▶ _Records from a dataset_:

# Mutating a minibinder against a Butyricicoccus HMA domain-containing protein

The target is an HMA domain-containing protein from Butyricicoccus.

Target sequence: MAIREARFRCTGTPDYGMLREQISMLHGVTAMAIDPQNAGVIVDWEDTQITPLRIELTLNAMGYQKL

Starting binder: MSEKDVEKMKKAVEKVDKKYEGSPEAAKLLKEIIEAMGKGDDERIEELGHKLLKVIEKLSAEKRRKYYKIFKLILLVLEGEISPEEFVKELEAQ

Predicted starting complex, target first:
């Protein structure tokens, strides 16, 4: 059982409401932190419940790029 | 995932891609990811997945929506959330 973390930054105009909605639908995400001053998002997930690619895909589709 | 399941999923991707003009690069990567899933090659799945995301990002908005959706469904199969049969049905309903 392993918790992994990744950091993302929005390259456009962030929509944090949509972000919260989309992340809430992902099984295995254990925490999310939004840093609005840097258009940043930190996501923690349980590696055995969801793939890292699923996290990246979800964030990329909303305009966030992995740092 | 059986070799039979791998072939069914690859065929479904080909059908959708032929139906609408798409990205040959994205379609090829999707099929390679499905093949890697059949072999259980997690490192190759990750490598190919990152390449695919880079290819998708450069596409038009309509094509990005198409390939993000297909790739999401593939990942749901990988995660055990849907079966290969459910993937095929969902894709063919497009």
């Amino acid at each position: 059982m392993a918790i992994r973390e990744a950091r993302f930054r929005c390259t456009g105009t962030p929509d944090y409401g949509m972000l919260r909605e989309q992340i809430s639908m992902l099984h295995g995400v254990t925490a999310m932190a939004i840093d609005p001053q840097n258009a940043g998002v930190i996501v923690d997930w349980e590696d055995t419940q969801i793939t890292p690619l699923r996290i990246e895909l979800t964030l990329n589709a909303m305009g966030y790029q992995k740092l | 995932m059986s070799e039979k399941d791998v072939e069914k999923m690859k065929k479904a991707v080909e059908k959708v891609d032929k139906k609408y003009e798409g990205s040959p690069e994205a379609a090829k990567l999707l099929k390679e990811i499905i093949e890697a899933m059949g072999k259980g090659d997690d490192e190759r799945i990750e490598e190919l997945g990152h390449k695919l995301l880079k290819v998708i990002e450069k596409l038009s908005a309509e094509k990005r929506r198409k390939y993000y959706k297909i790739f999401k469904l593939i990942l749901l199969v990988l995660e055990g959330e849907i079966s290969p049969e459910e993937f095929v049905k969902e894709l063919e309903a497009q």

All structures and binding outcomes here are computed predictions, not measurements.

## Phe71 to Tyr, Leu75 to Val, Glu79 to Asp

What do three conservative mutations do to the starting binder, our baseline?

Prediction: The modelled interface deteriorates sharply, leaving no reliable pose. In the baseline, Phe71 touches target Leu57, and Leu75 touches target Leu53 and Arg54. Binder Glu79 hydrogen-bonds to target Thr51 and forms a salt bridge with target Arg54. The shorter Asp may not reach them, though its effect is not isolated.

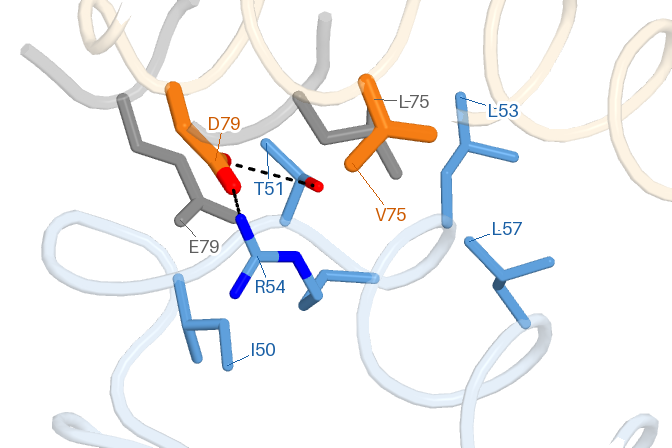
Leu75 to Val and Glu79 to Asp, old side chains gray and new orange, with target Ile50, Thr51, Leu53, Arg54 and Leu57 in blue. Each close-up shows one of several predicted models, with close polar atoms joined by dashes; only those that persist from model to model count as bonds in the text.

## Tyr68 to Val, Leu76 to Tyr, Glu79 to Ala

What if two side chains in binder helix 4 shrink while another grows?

▶ _WHAT IS NEEDED_:
After removing the pictures, repeat the remaining records exactly.

▶ _SOLUTION FOR THIS EXERCISE_:
# Mutating a minibinder against a Butyricicoccus HMA domain-containing protein

The target is an HMA domain-containing protein from Butyricicoccus.

Target sequence: MAIREARFRCTGTPDYGMLREQISMLHGVTAMAIDPQNAGVIVDWEDTQITPLRIELTLNAMGYQKL

Starting binder: MSEKDVEKMKKAVEKVDKKYEGSPEAAKLLKEIIEAMGKGDDERIEELGHKLLKVIEKLSAEKRRKYYKIFKLILLVLEGEISPEEFVKELEAQ

Predicted starting complex, target first:
């Protein structure tokens, strides 16, 4: 059982409401932190419940790029 | 995932891609990811997945929506959330 973390930054105009909605639908995400001053998002997930690619895909589709 | 399941999923991707003009690069990567899933090659799945995301990002908005959706469904199969049969049905309903 392993918790992994990744950091993302929005390259456009962030929509944090949509972000919260989309992340809430992902099984295995254990925490999310939004840093609005840097258009940043930190996501923690349980590696055995969801793939890292699923996290990246979800964030990329909303305009966030992995740092 | 059986070799039979791998072939069914690859065929479904080909059908959708032929139906609408798409990205040959994205379609090829999707099929390679499905093949890697059949072999259980997690490192190759990750490598190919990152390449695919880079290819998708450069596409038009309509094509990005198409390939993000297909790739999401593939990942749901990988995660055990849907079966290969459910993937095929969902894709063919497009």
């Amino acid at each position: 059982m392993a918790i992994r973390e990744a950091r993302f930054r929005c390259t456009g105009t962030p929509d944090y409401g949509m972000l919260r909605e989309q992340i809430s639908m992902l099984h295995g995400v254990t925490a999310m932190a939004i840093d609005p001053q840097n258009a940043g998002v930190i996501v923690d997930w349980e590696d055995t419940q969801i793939t890292p690619l699923r996290i990246e895909l979800t964030l990329n589709a909303m305009g966030y790029q992995k740092l | 995932m059986s070799e039979k399941d791998v072939e069914k999923m690859k065929k479904a991707v080909e059908k959708v891609d032929k139906k609408y003009e798409g990205s040959p690069e994205a379609a090829k990567l999707l099929k390679e990811i499905i093949e890697a899933m059949g072999k259980g090659d997690d490192e190759r799945i990750e490598e190919l997945g990152h390449k695919l995301l880079k290819v998708i990002e450069k596409l038009s908005a309509e094509k990005r929506r198409k390939y993000y959706k297909i790739f999401k469904l593939i990942l749901l199969v990988l995660e055990g959330e849907i079966s290969p049969e459910e993937f095929v049905k969902e894709l063919e309903a497009q």

All structures and binding outcomes here are computed predictions, not measurements.

## Phe71 to Tyr, Leu75 to Val, Glu79 to Asp

What do three conservative mutations do to the starting binder, our baseline?

Prediction: The modelled interface deteriorates sharply, leaving no reliable pose. In the baseline, Phe71 touches target Leu57, and Leu75 touches target Leu53 and Arg54. Binder Glu79 hydrogen-bonds to target Thr51 and forms a salt bridge with target Arg54. The shorter Asp may not reach them, though its effect is not isolated.

Leu75 to Val and Glu79 to Asp, old side chains gray and new orange, with target Ile50, Thr51, Leu53, Arg54 and Leu57 in blue. Each close-up shows one of several predicted models, with close polar atoms joined by dashes; only those that persist from model to model count as bonds in the text.

## Tyr68 to Val, Leu76 to Tyr, Glu79 to Ala

What if two side chains in binder helix 4 shrink while another grows?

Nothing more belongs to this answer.